Aim of the task:
Write out, unchanged, the lines from the one holding "Arg68Glu with target Glu82 and Asp96." to the close of the listing. Both the first and last lines belong in it.

Records provided:
--------------------------------

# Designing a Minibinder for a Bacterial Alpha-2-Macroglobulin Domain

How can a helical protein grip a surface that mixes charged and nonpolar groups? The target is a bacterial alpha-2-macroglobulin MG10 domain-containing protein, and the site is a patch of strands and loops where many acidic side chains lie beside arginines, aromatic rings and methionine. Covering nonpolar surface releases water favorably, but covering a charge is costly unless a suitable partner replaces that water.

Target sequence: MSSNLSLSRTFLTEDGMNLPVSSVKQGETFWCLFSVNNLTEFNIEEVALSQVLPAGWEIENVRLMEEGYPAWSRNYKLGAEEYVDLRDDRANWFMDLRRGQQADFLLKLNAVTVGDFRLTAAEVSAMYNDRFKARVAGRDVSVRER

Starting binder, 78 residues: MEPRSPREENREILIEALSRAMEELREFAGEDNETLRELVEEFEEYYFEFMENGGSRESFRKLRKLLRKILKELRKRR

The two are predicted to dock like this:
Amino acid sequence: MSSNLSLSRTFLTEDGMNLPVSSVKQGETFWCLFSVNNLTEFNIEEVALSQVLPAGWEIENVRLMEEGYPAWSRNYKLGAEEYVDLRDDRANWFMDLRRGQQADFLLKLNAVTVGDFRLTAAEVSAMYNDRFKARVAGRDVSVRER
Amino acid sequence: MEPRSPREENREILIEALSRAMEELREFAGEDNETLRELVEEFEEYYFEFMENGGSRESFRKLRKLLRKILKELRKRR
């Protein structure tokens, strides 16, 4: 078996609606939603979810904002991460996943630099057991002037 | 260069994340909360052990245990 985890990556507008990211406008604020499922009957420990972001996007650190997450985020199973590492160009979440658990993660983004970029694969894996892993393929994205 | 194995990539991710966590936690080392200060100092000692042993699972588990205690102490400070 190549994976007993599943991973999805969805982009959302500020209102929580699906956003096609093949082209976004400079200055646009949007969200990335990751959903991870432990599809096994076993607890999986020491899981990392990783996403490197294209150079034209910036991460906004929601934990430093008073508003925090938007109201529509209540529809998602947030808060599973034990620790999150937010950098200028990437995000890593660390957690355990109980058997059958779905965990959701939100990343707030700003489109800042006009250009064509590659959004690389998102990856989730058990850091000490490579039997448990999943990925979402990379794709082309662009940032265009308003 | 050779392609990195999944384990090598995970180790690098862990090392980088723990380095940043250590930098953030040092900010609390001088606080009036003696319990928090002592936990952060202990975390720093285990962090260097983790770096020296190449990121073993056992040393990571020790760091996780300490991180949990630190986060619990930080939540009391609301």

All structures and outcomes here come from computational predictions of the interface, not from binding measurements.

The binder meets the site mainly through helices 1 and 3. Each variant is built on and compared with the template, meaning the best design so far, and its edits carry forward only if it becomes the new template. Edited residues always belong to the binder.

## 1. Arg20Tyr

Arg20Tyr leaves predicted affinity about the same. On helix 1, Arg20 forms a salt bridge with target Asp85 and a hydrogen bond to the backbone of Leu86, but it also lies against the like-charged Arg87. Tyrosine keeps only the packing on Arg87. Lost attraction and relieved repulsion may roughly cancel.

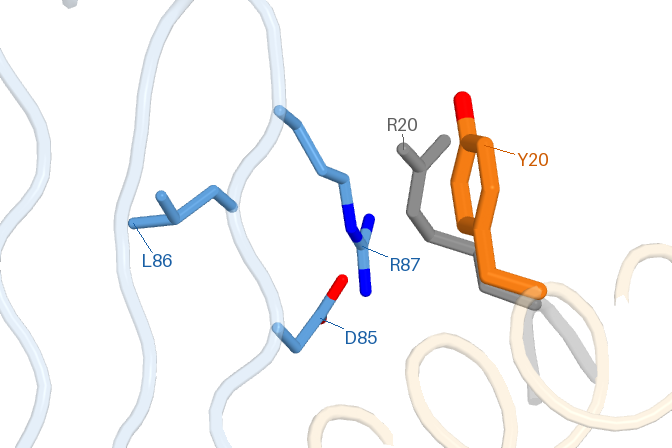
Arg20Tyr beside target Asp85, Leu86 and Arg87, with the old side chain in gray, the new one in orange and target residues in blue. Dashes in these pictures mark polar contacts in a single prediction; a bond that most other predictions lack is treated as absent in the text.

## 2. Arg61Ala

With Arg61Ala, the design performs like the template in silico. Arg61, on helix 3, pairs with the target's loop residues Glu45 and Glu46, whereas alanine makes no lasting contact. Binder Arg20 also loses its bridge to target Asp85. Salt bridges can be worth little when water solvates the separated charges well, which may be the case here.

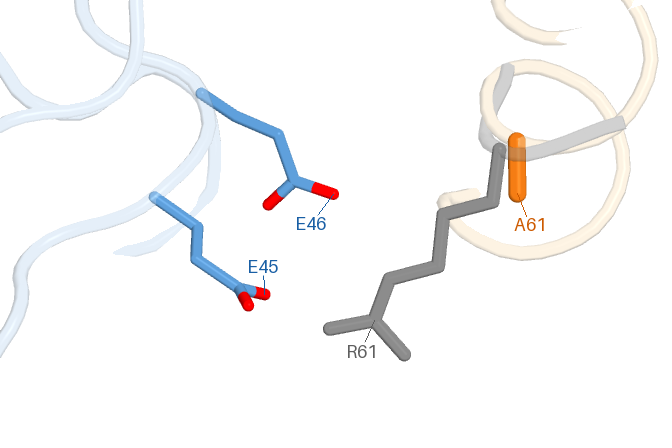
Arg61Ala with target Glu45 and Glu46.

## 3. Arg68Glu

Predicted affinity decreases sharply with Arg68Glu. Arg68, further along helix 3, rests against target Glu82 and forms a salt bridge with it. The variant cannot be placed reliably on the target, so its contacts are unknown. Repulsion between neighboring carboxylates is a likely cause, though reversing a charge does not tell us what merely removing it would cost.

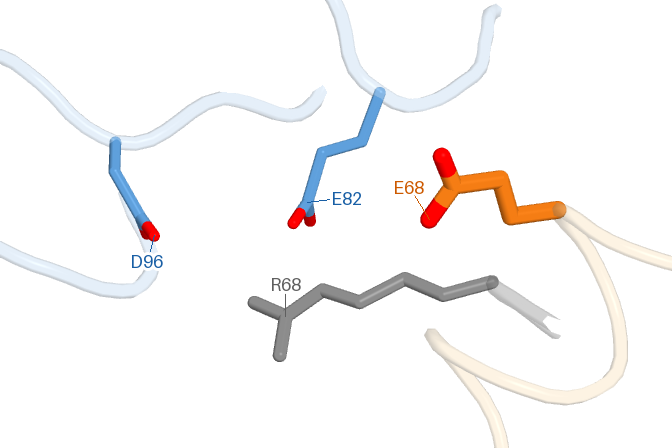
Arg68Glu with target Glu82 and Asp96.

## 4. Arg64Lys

--------------------------------

Response to the exercise:
Arg68Glu with target Glu82 and Asp96.

## 4. Arg64Lys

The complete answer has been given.